Thursday, September 16, 2010

Oh the Places You'll Go!

You may associate the title of this blog with the popular Dr. Seuss book of that name. But in this case, I’m referring to the places that an author such as myself goes to in order to research historical fiction. On Tuesday, that meant going to the celebration of the United House of Prayer’s 84th convocation in Charlotte, NC. It also meant eating delicious food and listening to trombone bands, vocal choirs, and brass choirs as they played for 200 appreciative fans.

What is my connection to a gospel shout?

For those who are new to this blog, I am writing an historical middle grade novel which takes place in Charlotte in 1950. The main plot is about how a 13-year-old-white girl and a 14-year-old-light-skinned African American girl discover that they are second cousins. In the process of researching the story I have read books, interviewed scores of people, and tried to capture life in Myers Park and Cherry—the neighborhoods in which my main characters lived.

One of the stories I heard was about the annual Daddy Grace parade that wound itself through Brooklyn, a neighborhood torn down in urban renewal during the 1960’s. Thinking that could be an intersecting point for my characters, I’ve researched Daddy Grace and his influence in the African American community. Although the original House of Prayer for all People which he founded in the 1930’s was razed, a new building now draws hundreds of people to its location in North Charlotte.
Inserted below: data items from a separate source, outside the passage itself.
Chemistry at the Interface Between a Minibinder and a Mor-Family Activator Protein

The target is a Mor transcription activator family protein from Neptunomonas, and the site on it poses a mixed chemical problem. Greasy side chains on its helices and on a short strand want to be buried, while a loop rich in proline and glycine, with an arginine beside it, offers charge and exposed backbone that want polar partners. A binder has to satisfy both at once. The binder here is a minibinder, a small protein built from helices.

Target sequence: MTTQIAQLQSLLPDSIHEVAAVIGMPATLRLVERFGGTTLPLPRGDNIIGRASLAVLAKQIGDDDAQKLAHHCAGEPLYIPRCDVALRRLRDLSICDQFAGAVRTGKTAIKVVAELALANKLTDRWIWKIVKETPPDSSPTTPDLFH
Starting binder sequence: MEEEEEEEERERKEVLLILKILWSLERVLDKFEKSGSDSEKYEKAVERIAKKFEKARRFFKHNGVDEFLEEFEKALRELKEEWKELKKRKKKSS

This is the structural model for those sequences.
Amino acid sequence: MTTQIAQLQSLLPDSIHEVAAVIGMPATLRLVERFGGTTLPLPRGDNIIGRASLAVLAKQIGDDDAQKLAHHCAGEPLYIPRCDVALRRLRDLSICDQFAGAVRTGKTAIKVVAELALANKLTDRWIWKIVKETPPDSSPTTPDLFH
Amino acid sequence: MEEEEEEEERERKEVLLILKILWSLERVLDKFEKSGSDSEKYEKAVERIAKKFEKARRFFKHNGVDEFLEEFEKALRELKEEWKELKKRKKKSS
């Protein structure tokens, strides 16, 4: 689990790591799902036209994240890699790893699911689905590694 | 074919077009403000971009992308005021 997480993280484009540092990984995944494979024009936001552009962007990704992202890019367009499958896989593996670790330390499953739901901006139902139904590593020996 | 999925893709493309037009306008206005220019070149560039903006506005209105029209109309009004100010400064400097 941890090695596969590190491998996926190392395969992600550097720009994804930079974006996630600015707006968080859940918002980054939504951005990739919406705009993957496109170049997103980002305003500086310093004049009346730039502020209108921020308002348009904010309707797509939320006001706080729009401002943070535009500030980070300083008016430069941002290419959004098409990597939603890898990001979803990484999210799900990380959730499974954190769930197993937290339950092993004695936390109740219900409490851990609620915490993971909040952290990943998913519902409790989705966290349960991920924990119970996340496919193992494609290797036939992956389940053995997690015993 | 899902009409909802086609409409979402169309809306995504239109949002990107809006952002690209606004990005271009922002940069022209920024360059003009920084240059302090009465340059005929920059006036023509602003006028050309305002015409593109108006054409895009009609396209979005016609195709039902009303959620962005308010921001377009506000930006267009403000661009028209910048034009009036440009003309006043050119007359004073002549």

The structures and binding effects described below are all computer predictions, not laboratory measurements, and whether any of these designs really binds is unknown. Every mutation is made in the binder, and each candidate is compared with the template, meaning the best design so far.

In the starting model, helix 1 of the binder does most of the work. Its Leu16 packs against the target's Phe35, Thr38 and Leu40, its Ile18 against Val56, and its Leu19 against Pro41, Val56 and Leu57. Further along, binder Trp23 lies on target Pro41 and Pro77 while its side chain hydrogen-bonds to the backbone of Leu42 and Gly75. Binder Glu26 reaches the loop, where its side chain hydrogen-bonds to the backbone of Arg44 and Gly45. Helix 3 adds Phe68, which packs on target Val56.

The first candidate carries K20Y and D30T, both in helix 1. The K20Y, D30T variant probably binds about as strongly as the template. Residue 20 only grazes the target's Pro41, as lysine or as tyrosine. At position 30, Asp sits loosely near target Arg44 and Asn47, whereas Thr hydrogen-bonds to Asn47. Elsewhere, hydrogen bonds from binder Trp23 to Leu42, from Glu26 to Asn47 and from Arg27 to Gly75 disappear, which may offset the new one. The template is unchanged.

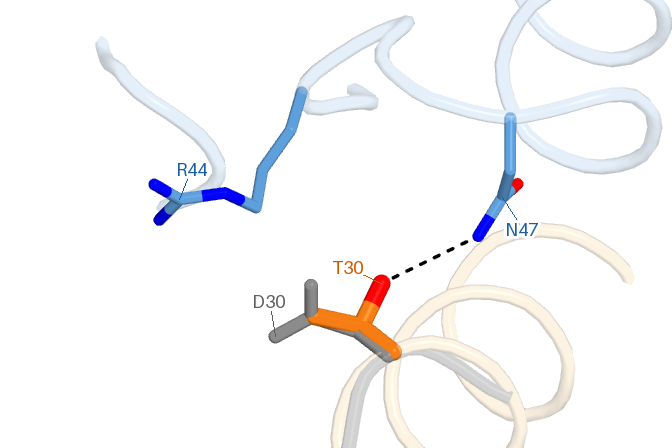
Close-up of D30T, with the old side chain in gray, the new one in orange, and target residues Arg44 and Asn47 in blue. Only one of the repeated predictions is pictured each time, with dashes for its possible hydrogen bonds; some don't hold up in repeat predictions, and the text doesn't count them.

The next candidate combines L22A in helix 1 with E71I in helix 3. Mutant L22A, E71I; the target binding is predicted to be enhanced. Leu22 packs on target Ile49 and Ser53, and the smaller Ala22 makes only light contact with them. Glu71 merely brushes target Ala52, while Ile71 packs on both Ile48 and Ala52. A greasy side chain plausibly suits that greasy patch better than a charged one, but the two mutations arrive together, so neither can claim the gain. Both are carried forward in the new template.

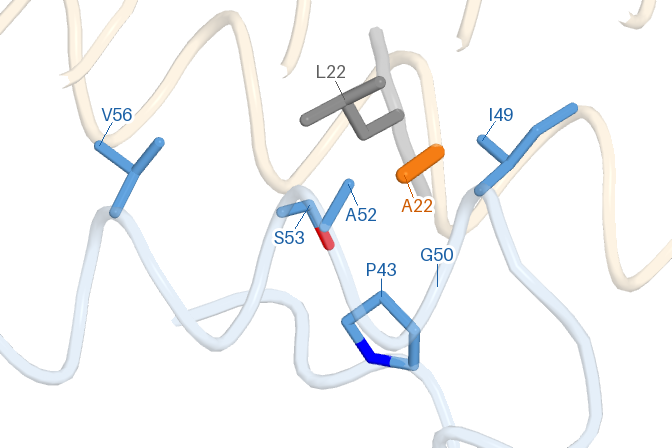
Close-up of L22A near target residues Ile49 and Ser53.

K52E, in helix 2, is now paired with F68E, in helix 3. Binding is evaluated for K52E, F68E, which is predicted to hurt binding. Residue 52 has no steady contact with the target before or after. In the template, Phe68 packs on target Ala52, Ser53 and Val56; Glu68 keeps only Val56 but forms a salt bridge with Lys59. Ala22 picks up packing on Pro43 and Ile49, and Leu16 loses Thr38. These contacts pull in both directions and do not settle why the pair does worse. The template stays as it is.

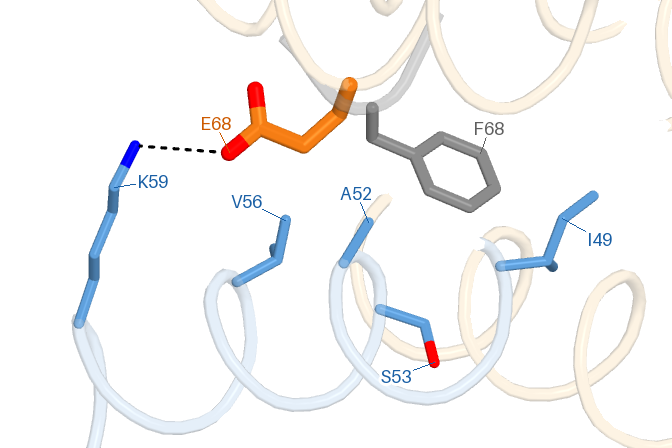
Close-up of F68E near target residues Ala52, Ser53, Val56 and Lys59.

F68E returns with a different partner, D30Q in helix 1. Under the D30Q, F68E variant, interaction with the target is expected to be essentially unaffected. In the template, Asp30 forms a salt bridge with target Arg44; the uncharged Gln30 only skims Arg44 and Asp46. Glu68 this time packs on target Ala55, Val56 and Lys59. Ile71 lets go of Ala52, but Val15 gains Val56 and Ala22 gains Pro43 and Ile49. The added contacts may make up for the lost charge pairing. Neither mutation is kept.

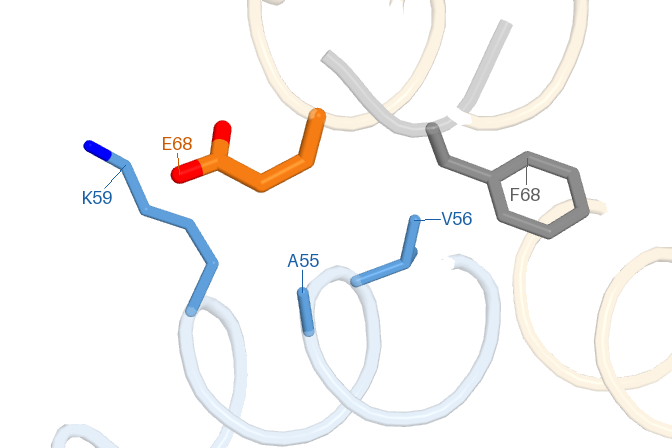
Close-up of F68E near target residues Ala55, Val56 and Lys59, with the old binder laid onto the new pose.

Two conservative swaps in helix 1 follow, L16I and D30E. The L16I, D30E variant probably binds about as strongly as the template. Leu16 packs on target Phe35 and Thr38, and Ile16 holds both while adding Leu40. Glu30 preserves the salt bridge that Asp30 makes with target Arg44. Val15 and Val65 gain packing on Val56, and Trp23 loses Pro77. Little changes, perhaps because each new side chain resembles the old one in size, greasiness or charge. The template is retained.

When I found out that the Levine Museum was hosting a concert there, I suspected I would find a detail or two that would find its way into my book.

I was not disappointed.

Since pictures are worth a thousand words, videos must be worth several thousand each. Here is a sampling of what I saw and heard.

Here is Felton Weather, first lead trombonist:


And the rest of the Clouds of Heaven band:

The youngest musicians:

Jaydon Caldwell, age 6, plays along with his Daddy, a trombonist
I listened to the music and wished the trombonists would parade through the auditorium in the same way that 60 years ago, musicians wound their way through Brooklyn. (Click here and then click on Brooklyn for a video from 1959.) I understood how crowds gathered and how people were drawn to Daddy Grace.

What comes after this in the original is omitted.